In our least attractive national game — kicking the can down the road — there are strategies to buy time so hard decisions might be long-fingered.
In that grand opera of self-delusion, there are many ways to confound reforms that should have been introduced if not in the old gods’ time then certainly in the old governments’ time.
A commission of inquiry is, for those whose resistance to modernisation is under review, the gold standard.
This was underlined just last week when acting Garda Commissioner Dónall Ó Cualáin refused to answer questions at an Oireachtas committee hearing because he argued, the issues that provoked the PAC’s interest fell under the Charleton inquiry remit and, ipso facto, were off limits to mere parliamentarians.
This argument has been used so often that it hardly needs to be celebrated in the official training manual — it is absorbed as if by osmosis.

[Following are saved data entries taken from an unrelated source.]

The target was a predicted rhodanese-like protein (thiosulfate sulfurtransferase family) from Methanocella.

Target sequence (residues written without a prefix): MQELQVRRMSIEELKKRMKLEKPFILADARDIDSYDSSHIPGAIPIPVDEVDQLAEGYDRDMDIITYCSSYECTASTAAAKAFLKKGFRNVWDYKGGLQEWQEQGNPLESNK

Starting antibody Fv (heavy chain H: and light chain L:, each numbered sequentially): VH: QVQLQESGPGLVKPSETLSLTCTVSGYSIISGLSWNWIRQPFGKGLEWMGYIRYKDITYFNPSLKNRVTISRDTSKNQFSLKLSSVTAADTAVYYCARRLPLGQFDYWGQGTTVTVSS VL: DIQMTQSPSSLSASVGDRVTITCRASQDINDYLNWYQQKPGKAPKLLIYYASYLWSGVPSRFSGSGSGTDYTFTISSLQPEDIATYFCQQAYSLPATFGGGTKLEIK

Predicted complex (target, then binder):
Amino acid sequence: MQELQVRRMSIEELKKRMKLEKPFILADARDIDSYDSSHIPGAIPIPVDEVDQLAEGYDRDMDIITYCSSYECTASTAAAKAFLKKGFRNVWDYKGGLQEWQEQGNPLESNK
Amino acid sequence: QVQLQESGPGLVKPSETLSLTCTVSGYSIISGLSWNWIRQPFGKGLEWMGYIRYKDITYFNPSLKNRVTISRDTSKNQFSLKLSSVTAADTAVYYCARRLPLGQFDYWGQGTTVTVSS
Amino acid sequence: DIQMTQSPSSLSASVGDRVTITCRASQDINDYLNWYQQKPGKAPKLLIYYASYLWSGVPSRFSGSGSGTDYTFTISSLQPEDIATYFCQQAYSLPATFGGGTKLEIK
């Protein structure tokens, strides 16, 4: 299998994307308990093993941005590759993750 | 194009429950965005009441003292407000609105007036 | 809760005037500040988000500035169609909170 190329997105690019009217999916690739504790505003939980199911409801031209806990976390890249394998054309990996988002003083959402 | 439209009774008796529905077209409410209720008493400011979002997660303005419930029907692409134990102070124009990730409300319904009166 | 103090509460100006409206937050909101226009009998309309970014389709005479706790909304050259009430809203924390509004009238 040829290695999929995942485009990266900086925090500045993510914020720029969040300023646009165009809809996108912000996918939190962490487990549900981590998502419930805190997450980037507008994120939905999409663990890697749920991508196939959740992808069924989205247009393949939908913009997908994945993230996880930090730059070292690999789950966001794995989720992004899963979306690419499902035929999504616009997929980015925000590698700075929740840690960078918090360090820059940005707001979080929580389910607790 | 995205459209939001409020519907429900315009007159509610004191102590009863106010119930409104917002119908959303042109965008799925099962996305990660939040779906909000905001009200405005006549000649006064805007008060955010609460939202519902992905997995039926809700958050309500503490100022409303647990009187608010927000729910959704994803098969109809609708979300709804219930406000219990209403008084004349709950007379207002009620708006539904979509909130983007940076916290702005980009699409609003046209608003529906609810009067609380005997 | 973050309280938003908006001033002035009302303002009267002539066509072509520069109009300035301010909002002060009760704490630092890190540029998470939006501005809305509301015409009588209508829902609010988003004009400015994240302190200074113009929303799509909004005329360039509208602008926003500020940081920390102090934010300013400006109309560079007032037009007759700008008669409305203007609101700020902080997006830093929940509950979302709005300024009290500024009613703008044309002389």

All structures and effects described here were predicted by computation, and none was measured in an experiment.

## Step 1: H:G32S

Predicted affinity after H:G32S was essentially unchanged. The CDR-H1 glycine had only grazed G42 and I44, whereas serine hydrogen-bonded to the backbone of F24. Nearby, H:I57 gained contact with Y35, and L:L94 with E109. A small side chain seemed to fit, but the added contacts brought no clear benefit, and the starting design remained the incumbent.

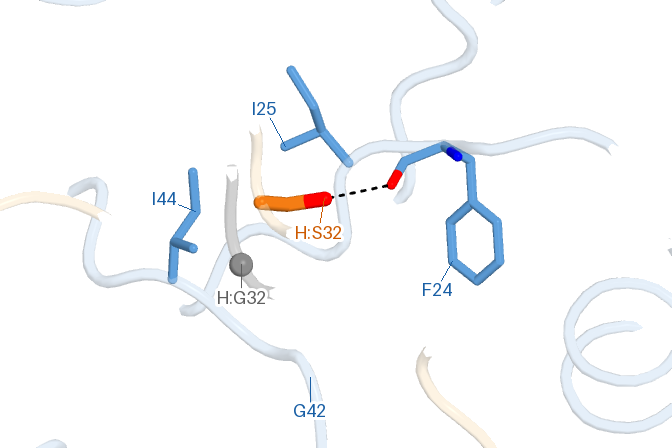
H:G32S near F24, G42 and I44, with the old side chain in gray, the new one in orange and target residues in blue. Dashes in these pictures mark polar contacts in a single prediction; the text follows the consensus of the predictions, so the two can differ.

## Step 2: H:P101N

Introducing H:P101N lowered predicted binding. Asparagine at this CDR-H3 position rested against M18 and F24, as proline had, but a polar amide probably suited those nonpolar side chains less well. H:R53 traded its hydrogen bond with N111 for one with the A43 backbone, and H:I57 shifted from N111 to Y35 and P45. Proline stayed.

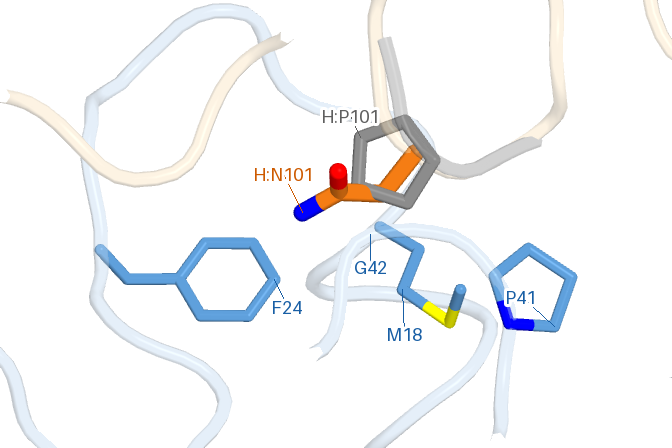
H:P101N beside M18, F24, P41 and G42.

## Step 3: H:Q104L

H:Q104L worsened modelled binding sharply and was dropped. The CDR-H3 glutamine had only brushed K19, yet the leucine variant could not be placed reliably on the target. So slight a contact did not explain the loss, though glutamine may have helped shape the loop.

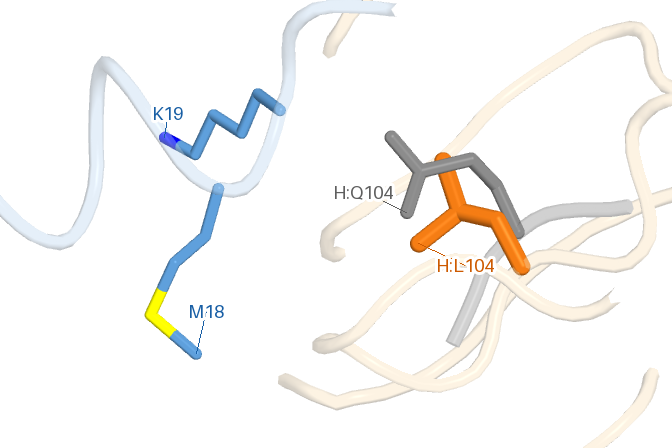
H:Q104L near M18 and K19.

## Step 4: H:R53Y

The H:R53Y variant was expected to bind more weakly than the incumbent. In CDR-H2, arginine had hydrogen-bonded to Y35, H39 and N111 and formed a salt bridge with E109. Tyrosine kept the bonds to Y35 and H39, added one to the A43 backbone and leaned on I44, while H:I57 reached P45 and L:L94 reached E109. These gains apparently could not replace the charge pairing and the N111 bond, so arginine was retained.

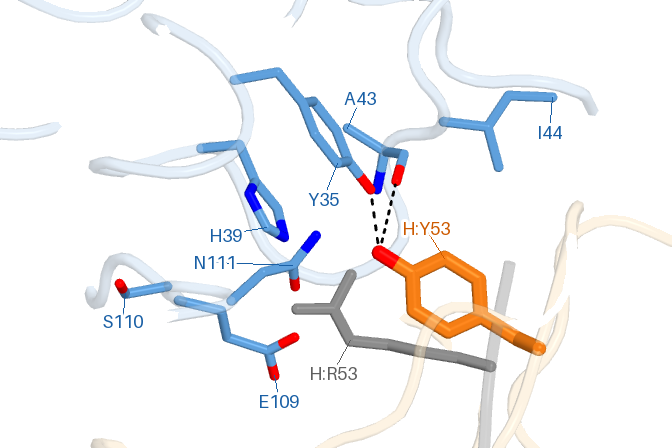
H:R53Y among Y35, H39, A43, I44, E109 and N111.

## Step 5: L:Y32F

The establishment of an inquiry may be the optimal result for those fending off novel intrusions of accountability or performance appraisal but the commissioning of a report comes a close second.
This option offers endless prevarication even if a report into how an arm of the state works can turn out to be the hollowest of hollow gestures.

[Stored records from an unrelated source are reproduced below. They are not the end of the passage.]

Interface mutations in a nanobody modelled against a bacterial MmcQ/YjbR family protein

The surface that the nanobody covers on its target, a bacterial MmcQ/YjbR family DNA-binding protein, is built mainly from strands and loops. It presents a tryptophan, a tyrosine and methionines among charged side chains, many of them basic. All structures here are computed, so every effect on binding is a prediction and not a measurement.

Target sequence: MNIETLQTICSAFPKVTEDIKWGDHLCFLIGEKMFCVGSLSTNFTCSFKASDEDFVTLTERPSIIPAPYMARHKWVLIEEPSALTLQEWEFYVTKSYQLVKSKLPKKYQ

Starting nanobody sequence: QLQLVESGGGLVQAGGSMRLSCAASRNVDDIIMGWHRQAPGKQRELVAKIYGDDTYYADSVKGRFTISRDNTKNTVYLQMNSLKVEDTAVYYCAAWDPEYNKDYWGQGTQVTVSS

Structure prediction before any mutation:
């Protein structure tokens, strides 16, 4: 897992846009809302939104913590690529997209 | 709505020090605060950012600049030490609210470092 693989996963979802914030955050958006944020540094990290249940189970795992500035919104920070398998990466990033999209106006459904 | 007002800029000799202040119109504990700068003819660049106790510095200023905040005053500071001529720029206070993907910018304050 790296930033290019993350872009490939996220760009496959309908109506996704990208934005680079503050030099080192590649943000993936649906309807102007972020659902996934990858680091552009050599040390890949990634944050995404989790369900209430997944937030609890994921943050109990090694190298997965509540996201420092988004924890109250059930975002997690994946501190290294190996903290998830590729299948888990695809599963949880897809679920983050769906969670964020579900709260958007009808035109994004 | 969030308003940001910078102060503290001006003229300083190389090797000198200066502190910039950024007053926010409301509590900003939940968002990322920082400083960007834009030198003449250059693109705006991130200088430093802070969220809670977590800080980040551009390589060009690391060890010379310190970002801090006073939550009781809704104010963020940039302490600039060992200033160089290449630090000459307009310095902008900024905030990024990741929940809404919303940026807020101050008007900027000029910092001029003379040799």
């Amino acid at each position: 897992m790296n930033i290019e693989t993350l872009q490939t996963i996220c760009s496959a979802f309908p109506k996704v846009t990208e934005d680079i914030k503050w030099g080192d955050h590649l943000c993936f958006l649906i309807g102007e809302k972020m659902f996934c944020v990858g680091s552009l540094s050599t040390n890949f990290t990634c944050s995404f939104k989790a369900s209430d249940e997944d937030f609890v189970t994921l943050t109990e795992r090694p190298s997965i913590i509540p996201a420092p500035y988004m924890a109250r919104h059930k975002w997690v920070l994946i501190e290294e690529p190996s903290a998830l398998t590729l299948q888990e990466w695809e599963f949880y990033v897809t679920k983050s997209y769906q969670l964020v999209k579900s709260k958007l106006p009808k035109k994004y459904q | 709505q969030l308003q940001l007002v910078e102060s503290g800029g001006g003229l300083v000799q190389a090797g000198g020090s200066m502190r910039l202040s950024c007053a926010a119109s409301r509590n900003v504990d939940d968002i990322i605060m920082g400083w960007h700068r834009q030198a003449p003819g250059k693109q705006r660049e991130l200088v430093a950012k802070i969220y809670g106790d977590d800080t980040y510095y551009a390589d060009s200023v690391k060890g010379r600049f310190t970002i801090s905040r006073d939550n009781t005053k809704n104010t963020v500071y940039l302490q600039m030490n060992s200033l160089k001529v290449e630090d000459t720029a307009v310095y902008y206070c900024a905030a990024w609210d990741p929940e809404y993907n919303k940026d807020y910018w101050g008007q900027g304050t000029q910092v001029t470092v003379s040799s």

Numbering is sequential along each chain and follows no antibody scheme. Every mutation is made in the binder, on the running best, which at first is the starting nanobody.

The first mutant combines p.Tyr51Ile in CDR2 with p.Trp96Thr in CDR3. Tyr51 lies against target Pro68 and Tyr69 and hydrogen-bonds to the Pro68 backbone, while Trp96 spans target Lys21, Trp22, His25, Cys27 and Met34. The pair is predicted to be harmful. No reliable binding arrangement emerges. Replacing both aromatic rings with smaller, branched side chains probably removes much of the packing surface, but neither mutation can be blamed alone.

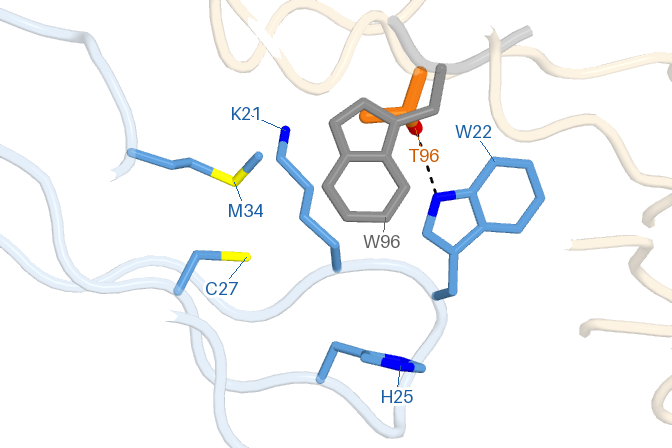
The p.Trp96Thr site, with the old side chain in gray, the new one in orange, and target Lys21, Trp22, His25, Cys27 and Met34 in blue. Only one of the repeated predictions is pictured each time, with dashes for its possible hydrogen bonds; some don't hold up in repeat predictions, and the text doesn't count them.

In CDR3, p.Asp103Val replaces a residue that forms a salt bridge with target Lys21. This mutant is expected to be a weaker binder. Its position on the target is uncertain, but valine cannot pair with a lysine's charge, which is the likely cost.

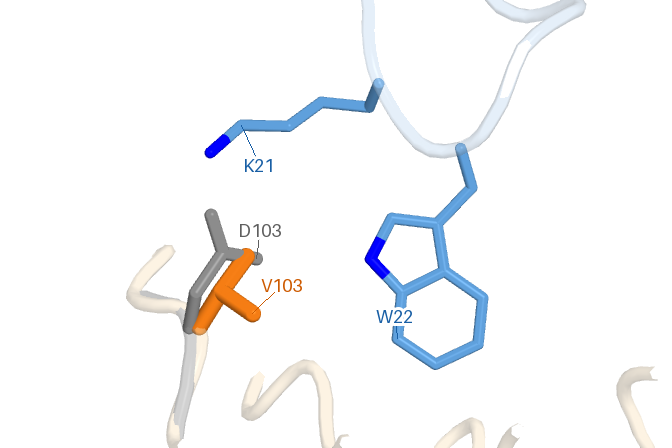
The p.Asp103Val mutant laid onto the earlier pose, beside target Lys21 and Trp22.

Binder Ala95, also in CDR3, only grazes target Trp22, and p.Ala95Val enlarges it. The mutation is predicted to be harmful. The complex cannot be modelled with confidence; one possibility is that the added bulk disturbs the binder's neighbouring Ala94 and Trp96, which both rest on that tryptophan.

Often, the commissioning government is gone before it is published so it loses traction. Another volume of positive proposals joins that great Bodleian of deflection dressed as promise in some steady-as-we-go fiefdom we imagine is a public service department.
The usual response to judgments like these is to say they are angry and overly emotional but inaccurate. Unfortunately, as political leaders struggle to avert a dangerous election, the all-too-familiar evidence is to the contrary.
Would Taoiseach Leo Varadkar and Fianna Fáil leader Micheál Martin have reached this stand-off if the 2014 Toland Report had been adopted with the belief and force our dysfunctional police force and Department of Justice demand?
Had Enda Kenny done what he should have done and confronted the “closed secretive and silo driven culture” the “significant leadership and management problems,” or even the “ineffective management processes” then we might not be careering towards an election that is not only unwanted but one that may exacerbate the fragmentation undermining so many of today’s weakened democracies.
Those are just three of issues raised by Toland and that report is just one of many published since Enda Kenny became Taoiseach in March 2011.
However, it would be unfair to focus on him for ignoring reports that might have remade society.
Those dismissals are the default response of all governments and have real consequences. Had the 1973 Kenny Report on the price of building land shaped policy as it should have had, we might not have a housing crisis today.
What a pity it is that the opposition parties — and the situation would be the same were Fine Gael in Fianna Fáil’s shoes — that the high principle driving today’s crisis was not focused on having the Toland report and many more like it implemented.
That idea, however, would open a real Pandora’s Box and highlight so many of the conventions and relationships that stymie progress in this kick-the-can society.